平安時代の本最初の漢和薬名辞典、深根輔仁(ふかねすけひと)著『本草和名』(918)には漢名の蕺(じゅう)に対して之布岐(しぶき)の和名が書かれていました。
「どくだみ」との和名は、『徳川家康の家訓』から貝原益軒著『大和本草』(1709)にその呼び名が使われています。
「ドクダミと云う又十薬とも云う甚臭アシ、家園にウフレハ繁茂シテ後ハ除キガタシ。駿州甲州の山中ノ村人ドクダミノ根ヲホリ飯ノ上ニムシテ食ス味甘シト云(中略)和流ノ馬医コレヲ用イテ馬二飼フ十種ノ薬ノ能アリトテ十薬ト号スト云」と。
小泉栄次郎氏が『和漢薬考(後編)』(大正11年(1922))蕺(じゅう)菜の項に、ドクダミの葉及び根茎なり。

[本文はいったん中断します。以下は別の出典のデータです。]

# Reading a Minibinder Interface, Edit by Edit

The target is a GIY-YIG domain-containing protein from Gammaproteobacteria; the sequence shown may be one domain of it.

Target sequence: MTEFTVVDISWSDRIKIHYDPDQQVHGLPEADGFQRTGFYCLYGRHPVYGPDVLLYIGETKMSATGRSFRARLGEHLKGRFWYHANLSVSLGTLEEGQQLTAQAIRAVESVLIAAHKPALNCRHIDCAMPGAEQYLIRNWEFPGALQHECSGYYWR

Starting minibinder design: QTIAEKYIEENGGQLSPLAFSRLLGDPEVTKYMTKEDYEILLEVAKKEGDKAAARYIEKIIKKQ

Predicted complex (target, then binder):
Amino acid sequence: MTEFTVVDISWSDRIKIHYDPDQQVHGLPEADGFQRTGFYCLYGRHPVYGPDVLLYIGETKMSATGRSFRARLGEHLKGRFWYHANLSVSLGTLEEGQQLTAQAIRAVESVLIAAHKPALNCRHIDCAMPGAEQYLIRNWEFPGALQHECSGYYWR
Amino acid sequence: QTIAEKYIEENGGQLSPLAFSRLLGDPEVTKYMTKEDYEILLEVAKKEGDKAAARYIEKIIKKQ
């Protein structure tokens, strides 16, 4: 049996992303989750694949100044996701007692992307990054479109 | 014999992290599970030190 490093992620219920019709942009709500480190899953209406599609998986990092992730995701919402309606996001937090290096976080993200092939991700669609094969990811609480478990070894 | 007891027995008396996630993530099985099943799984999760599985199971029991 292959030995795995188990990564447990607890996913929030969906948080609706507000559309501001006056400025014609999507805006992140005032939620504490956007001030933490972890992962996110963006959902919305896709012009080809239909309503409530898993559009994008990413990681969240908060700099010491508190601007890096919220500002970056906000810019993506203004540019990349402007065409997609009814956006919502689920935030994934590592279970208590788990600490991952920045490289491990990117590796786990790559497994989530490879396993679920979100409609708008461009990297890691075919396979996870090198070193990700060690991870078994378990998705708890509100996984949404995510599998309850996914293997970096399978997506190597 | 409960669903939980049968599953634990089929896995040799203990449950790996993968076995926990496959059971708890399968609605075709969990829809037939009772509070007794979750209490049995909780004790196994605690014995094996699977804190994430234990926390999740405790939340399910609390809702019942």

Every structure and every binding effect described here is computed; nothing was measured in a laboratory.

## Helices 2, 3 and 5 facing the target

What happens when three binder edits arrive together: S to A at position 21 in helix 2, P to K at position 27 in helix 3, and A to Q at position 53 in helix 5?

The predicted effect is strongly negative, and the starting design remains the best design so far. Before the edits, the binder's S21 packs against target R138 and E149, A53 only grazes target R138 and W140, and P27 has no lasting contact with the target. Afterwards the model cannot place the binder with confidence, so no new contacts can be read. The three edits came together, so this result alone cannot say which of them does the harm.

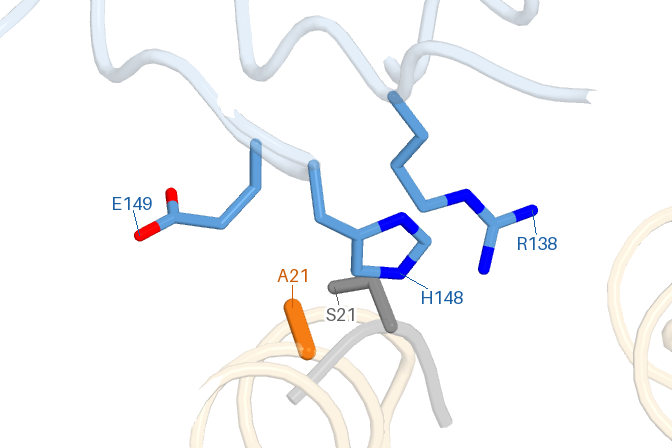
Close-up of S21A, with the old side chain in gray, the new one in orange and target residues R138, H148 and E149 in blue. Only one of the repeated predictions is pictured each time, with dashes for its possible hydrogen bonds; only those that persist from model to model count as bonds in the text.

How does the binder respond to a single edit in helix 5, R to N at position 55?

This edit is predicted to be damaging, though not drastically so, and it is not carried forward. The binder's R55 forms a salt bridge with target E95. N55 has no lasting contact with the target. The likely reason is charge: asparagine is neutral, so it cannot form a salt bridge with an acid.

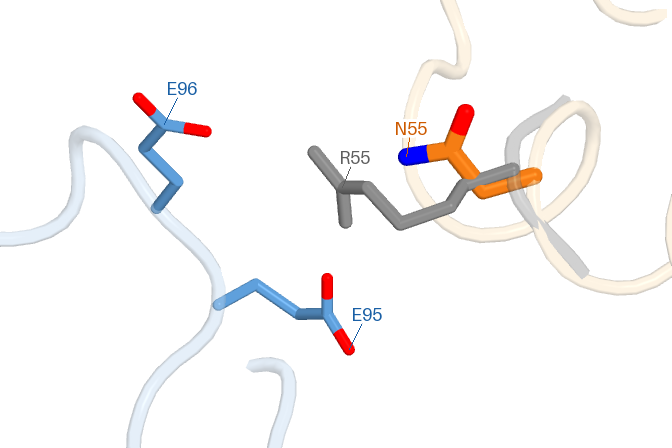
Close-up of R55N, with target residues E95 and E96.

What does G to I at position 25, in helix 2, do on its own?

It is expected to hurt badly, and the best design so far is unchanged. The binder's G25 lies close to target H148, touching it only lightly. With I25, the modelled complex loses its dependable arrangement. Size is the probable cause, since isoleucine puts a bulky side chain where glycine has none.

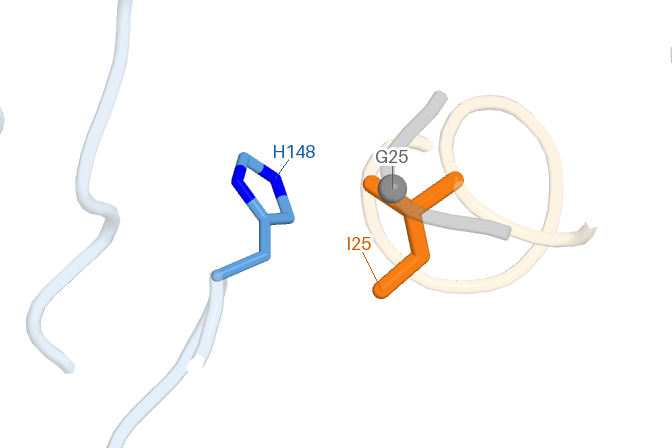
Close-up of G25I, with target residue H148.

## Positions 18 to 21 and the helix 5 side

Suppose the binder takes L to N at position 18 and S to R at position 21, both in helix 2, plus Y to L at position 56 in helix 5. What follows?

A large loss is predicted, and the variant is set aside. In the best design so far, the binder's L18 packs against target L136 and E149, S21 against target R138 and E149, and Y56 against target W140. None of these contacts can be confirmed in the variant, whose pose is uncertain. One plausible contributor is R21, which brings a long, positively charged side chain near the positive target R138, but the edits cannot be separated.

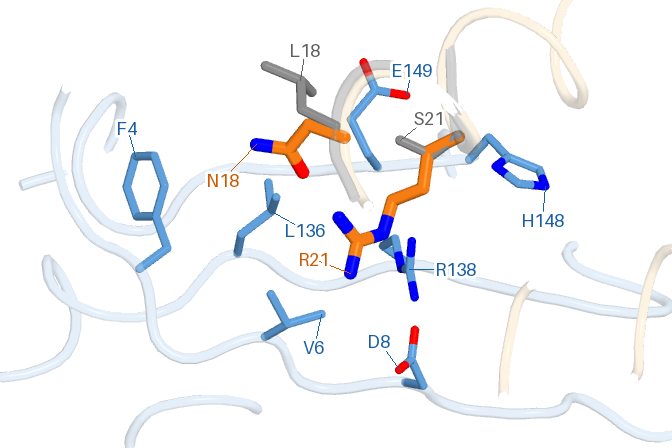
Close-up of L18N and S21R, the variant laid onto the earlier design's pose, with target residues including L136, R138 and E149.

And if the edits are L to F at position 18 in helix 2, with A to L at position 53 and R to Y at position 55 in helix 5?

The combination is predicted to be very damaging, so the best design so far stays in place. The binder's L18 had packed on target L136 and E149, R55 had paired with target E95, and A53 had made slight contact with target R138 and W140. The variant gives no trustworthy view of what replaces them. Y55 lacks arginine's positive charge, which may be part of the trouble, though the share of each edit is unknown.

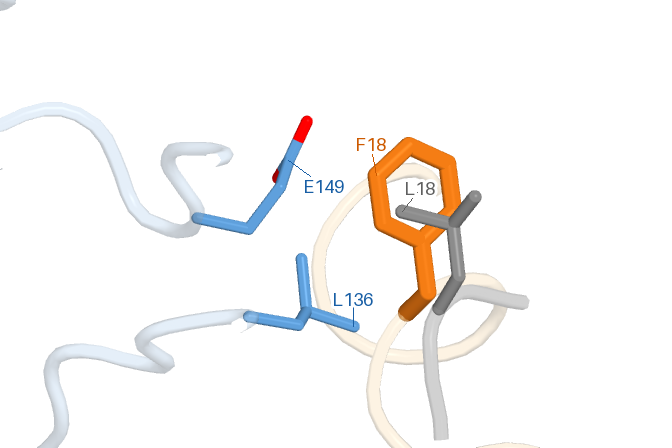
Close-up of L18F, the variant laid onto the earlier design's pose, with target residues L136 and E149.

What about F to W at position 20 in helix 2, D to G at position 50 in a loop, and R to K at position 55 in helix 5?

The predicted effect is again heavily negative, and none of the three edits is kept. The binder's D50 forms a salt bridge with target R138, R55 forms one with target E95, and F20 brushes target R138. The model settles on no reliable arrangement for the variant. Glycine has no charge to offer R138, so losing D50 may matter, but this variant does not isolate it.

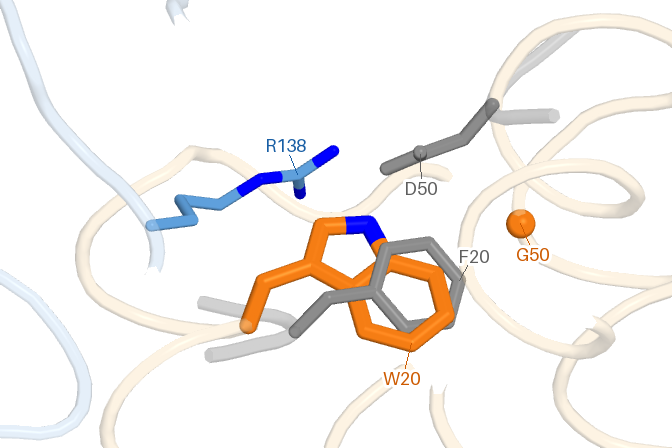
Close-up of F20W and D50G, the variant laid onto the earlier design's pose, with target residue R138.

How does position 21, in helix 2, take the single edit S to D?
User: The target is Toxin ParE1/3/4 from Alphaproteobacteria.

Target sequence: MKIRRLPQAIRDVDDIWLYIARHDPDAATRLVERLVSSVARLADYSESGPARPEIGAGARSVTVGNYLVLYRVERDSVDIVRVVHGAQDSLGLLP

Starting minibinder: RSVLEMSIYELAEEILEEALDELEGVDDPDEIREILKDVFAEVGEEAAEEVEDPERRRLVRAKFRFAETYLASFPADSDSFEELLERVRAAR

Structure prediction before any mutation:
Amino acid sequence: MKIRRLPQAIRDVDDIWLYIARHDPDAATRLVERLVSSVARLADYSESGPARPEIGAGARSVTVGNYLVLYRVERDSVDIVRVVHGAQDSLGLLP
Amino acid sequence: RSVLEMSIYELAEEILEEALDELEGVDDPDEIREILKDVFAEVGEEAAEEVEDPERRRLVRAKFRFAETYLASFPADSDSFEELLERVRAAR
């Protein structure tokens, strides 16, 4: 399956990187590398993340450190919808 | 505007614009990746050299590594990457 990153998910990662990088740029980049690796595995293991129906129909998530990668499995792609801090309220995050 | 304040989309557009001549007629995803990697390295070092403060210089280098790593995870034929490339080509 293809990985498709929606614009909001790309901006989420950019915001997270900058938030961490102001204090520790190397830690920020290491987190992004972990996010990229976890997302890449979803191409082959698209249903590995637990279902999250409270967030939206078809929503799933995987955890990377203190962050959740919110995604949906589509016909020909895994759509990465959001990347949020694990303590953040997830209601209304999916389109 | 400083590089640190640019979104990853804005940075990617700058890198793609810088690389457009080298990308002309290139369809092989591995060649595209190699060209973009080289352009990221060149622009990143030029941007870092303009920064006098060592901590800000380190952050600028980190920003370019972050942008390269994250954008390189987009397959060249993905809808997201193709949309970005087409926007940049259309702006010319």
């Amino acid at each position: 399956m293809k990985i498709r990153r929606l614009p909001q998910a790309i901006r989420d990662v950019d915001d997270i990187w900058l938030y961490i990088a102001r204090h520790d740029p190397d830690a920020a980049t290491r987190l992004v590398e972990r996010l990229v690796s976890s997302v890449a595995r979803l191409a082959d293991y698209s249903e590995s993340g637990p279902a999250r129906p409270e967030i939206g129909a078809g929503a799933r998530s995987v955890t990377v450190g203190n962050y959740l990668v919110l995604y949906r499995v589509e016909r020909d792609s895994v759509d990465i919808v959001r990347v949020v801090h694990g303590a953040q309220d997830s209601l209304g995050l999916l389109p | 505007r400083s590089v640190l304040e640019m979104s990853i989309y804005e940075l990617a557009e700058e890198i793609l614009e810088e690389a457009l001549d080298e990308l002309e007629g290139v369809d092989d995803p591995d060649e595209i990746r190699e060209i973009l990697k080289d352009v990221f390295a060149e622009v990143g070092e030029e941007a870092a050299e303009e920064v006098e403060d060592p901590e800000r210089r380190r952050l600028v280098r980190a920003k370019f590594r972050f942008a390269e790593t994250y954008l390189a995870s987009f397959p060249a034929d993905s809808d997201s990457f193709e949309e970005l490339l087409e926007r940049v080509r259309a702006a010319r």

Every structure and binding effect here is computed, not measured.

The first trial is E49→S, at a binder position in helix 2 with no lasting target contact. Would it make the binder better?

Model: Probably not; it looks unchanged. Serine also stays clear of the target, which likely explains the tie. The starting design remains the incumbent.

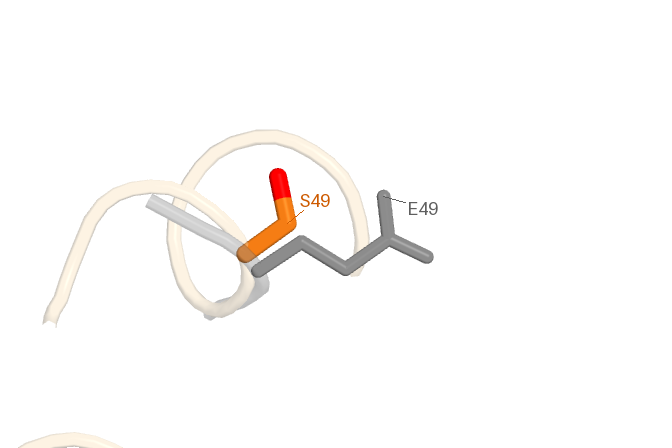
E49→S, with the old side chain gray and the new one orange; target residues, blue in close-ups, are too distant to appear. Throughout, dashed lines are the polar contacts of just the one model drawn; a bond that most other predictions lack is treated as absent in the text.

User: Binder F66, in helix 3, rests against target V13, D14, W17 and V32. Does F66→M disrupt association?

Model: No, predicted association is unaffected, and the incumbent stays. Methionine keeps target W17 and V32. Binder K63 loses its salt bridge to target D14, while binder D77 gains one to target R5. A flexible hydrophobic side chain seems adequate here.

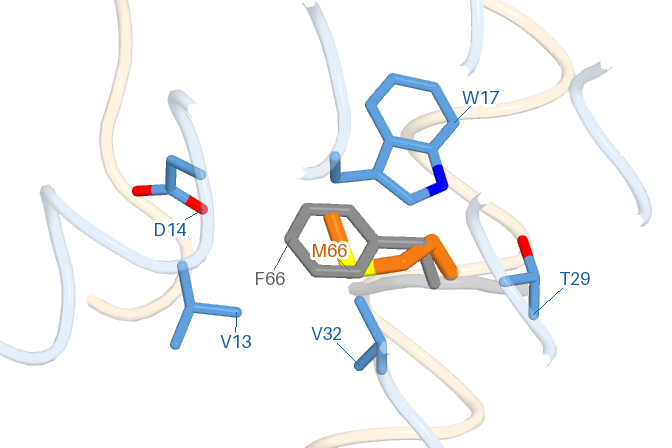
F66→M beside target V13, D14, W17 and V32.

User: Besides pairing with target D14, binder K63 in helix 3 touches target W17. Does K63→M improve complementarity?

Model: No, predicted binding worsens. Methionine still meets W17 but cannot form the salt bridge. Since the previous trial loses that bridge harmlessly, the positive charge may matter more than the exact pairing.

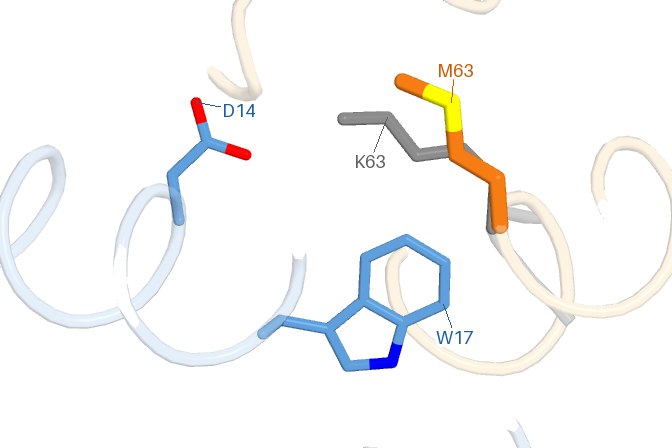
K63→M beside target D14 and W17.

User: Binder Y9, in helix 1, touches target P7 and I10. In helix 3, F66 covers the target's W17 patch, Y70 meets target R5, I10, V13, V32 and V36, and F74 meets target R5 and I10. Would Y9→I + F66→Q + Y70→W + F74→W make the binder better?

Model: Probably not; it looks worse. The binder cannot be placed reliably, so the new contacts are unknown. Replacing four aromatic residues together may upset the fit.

治瘡薬として世に知られたる民間薬として「毒蛇・毒虫の刺傷に生薬を塩にて揉みて付く。
疔瘡に生薬を搗き爛して付く一時痛み甚だしきも之を取り去らず。陰門爛れたるに葉を煎じて洗ふ。
瘡毒・田虫・疥癬等に根茎葉の浴湯を造り入浴し又飲用す。
血の道・寸(す)白(ばく)(婦人の腰痛や生殖器の病気)・疝気等に根茎葉を陰干しし茶の代わりに飲用す」と和名はドクダミと呼び、今日の利用法までも網羅されています。
その後、ドクダミブームを引き起こし、薬として認知されるようになりました。餌に混ぜると虹マスなどが元気に育つ、また、現在でも競馬馬にも食べさせるようになりました。
ドクダミの白い花びらにみえるのは「苞」といい、花に付随した葉が変形したもので、本当の花びらではない。本当の花びらはごく小さく、雌しべと雄しべだけの構造で花びらもなく、中央の花軸に多数が集まってつく。
日本のドクダミはたいがい3倍体で単為生殖するので、虫の手助けは不要である。
ドクダミ科は花びらも萼(がく)も持たない原始的な被子植物なのだが、八重咲きの出現は「花びら」が進化する過程を示すモデルとして注目されている。
・においこそ命 特有のにおいの正体は、デカノイルアセトアルデヒドという揮発性物質である。
この物質は、細菌やカビの増殖を抑える働きがある。
植物の生存を脅かすのは虫や草食動物だけでなく、病気を引き起こす細菌やカビも大敵であり、病気から自らを守っているのです。